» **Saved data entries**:
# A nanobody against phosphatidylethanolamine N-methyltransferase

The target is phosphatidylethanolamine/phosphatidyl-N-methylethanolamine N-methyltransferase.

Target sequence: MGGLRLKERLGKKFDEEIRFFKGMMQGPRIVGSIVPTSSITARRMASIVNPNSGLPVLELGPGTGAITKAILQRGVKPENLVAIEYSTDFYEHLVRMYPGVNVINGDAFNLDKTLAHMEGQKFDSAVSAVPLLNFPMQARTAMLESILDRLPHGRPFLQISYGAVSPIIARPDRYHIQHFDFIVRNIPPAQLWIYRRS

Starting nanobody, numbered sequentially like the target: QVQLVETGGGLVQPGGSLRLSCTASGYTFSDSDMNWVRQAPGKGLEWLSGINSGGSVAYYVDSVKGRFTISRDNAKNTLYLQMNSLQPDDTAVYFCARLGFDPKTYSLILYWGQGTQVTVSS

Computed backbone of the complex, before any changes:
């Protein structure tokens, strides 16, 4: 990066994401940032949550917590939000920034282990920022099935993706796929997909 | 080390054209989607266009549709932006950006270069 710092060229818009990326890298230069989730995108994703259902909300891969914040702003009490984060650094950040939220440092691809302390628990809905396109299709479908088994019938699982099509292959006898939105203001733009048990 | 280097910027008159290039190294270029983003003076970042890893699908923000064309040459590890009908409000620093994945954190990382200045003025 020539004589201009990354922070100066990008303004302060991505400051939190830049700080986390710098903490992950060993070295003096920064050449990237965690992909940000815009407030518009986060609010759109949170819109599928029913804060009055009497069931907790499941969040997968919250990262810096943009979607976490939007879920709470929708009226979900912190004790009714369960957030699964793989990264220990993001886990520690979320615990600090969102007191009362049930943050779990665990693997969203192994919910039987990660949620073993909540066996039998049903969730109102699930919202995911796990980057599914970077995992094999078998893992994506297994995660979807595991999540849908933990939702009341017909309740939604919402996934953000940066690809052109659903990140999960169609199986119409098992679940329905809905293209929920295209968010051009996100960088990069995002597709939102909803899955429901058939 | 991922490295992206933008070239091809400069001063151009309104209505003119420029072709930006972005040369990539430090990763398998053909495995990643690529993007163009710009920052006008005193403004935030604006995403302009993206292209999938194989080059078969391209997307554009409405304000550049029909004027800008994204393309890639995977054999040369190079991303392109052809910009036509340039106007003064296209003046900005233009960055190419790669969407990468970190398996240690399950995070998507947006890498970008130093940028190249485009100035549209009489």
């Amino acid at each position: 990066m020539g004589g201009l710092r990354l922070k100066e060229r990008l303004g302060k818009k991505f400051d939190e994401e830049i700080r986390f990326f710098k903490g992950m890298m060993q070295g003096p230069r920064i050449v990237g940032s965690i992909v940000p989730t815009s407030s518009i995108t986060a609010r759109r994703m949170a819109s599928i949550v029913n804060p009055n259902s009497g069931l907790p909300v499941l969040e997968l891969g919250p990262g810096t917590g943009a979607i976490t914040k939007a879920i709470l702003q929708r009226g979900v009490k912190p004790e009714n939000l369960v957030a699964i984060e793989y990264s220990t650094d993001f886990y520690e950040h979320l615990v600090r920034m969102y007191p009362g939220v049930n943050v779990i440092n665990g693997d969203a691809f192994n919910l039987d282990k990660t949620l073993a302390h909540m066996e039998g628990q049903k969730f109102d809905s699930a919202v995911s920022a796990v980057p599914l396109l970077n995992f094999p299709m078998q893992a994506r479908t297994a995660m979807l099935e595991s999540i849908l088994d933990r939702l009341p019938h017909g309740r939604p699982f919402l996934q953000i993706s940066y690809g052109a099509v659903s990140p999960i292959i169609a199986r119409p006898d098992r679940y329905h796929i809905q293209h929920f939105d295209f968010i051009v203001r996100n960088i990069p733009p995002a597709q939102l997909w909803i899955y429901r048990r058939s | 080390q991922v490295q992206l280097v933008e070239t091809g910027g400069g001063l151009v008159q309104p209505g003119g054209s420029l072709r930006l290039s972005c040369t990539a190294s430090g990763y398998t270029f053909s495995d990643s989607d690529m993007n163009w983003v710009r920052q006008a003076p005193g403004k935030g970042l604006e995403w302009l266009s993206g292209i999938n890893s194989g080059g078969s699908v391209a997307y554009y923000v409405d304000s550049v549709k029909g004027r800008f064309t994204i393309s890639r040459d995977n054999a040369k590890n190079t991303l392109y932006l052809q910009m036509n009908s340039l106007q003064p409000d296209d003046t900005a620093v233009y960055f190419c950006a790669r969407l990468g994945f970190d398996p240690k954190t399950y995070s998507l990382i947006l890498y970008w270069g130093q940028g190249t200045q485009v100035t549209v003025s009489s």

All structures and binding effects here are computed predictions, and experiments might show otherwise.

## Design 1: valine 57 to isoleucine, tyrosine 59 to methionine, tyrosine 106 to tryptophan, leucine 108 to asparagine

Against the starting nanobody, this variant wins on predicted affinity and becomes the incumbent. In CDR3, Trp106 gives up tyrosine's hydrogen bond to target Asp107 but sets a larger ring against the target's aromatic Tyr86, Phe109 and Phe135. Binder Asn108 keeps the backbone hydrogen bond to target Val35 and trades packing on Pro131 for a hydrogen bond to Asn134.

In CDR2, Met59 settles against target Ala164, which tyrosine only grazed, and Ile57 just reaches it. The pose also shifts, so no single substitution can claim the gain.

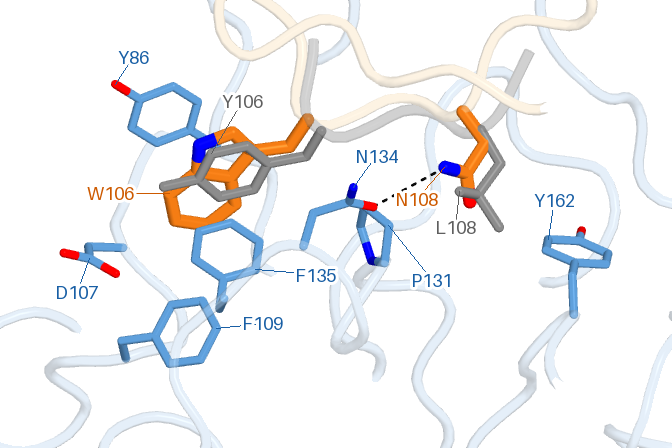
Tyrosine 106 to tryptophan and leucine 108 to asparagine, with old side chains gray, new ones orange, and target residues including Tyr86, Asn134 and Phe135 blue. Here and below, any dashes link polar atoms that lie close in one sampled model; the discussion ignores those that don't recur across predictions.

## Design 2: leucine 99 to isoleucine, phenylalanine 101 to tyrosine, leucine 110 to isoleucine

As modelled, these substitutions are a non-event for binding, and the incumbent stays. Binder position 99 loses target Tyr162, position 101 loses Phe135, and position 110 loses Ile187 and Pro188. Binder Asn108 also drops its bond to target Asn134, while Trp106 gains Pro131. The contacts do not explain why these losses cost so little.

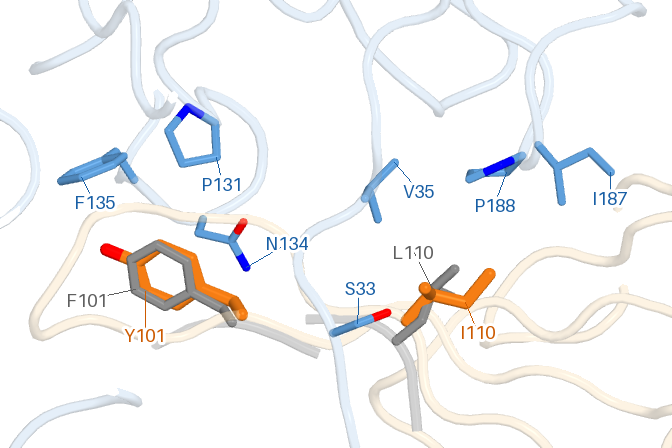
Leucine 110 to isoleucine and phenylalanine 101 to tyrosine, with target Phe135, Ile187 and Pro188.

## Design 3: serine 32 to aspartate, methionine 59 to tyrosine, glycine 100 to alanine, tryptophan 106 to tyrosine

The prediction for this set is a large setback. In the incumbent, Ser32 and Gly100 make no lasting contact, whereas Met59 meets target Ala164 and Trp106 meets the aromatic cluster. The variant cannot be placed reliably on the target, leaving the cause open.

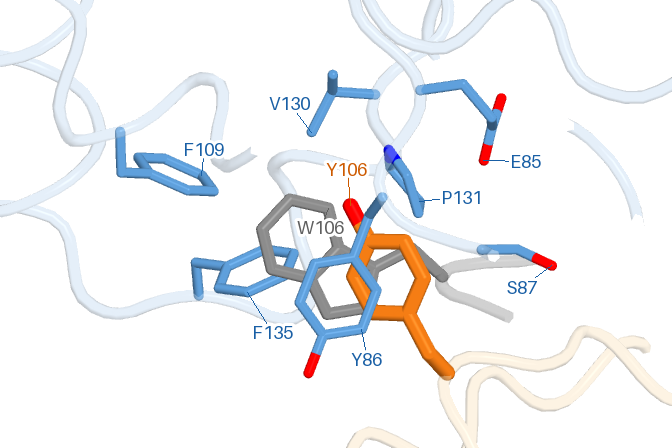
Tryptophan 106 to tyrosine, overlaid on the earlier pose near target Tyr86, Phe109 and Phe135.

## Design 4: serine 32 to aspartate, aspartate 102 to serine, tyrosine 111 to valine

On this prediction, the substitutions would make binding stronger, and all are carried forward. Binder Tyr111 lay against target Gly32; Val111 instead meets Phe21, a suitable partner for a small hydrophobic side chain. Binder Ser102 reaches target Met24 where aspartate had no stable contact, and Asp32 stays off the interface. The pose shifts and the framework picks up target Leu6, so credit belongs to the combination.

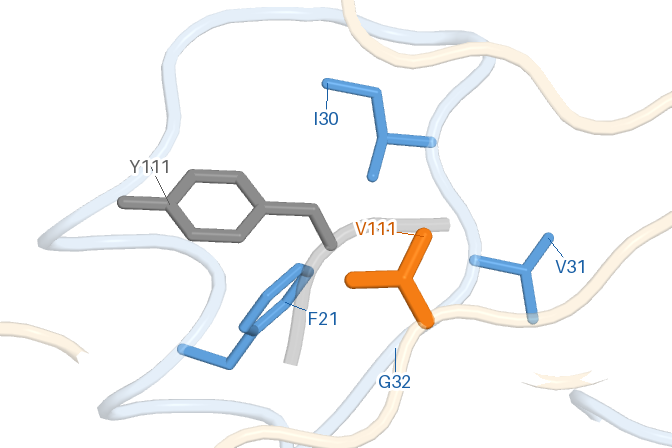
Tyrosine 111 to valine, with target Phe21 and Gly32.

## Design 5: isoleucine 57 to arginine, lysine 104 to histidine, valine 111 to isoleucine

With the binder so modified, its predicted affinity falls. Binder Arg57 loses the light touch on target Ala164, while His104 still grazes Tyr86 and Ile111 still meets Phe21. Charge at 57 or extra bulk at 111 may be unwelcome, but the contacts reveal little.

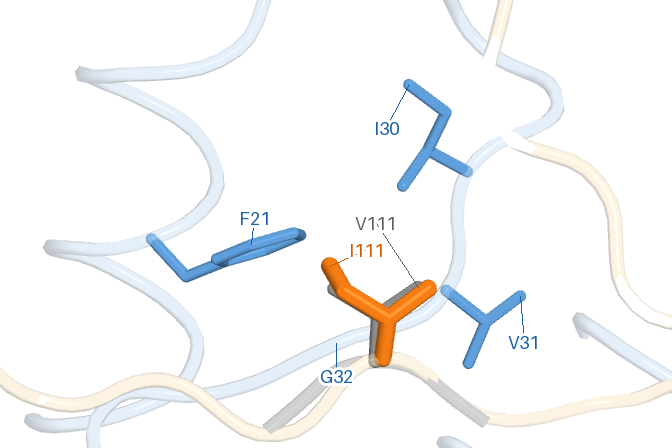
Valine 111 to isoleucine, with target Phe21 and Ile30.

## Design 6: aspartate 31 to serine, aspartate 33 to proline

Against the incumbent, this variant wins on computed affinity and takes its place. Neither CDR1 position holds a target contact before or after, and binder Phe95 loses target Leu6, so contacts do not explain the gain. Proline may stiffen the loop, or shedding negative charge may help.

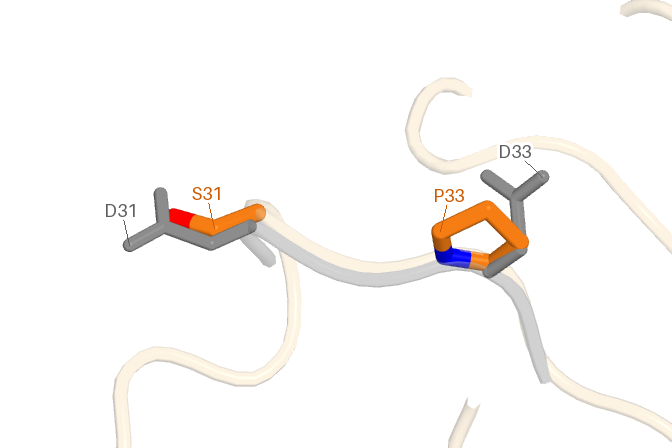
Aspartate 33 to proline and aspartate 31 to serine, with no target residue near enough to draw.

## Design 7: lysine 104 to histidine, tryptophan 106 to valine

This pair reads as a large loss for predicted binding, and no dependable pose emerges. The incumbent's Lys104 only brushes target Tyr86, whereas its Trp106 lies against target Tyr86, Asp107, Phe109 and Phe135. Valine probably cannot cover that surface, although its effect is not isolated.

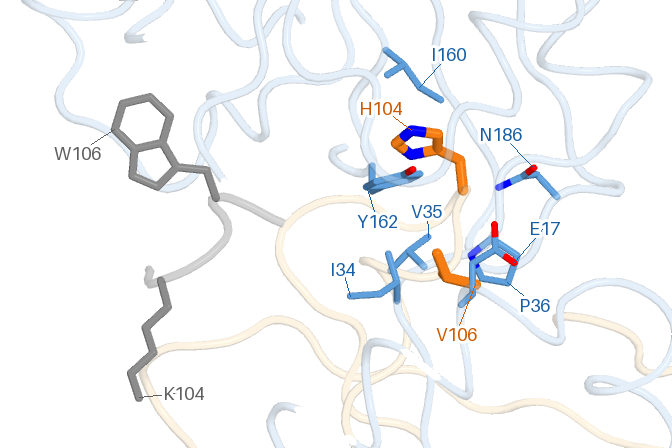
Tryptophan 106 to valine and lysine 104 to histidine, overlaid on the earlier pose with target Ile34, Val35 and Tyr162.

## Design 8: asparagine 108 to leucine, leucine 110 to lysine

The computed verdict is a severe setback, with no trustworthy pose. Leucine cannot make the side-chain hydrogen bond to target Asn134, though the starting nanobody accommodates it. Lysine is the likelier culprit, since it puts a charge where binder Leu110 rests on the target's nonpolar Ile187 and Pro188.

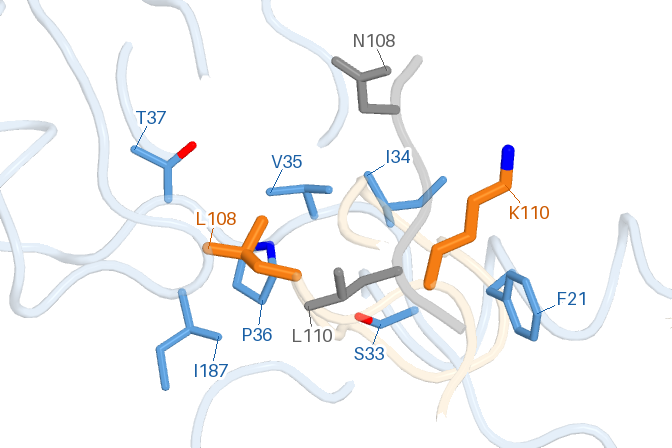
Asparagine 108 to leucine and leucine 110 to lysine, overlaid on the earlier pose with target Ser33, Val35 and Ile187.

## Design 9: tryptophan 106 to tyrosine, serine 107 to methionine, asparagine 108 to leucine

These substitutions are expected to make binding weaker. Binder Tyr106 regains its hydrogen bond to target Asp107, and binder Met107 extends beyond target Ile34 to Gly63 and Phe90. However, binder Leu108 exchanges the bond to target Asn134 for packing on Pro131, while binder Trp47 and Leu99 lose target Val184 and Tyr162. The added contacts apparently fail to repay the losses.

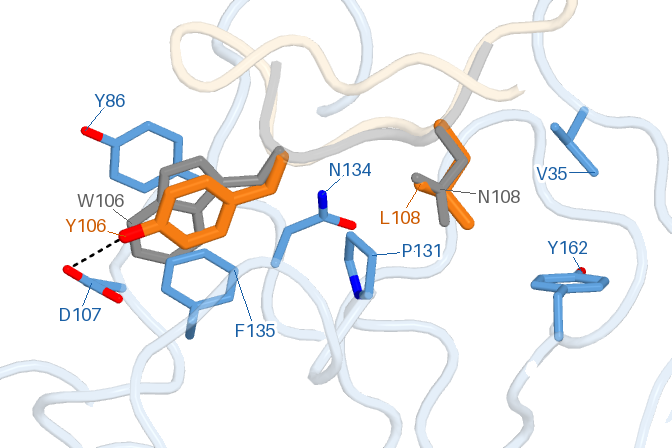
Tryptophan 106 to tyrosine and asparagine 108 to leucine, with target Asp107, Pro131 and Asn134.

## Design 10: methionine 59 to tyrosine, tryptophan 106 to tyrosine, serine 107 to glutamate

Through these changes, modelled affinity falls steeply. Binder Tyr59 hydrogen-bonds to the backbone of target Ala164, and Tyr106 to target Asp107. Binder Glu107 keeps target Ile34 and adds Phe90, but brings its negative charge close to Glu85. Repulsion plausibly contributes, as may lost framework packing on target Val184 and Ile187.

» **EXERCISE REQUIREMENTS**:
An exact copy of the data is needed, running from its first line through the line that holds "Computed backbone of", and nothing beyond that.

» **RESPONSE**:
# A nanobody against phosphatidylethanolamine N-methyltransferase

The target is phosphatidylethanolamine/phosphatidyl-N-methylethanolamine N-methyltransferase.

Target sequence: MGGLRLKERLGKKFDEEIRFFKGMMQGPRIVGSIVPTSSITARRMASIVNPNSGLPVLELGPGTGAITKAILQRGVKPENLVAIEYSTDFYEHLVRMYPGVNVINGDAFNLDKTLAHMEGQKFDSAVSAVPLLNFPMQARTAMLESILDRLPHGRPFLQISYGAVSPIIARPDRYHIQHFDFIVRNIPPAQLWIYRRS

Starting nanobody, numbered sequentially like the target: QVQLVETGGGLVQPGGSLRLSCTASGYTFSDSDMNWVRQAPGKGLEWLSGINSGGSVAYYVDSVKGRFTISRDNAKNTLYLQMNSLQPDDTAVYFCARLGFDPKTYSLILYWGQGTQVTVSS

Computed backbone of the complex, before any changes:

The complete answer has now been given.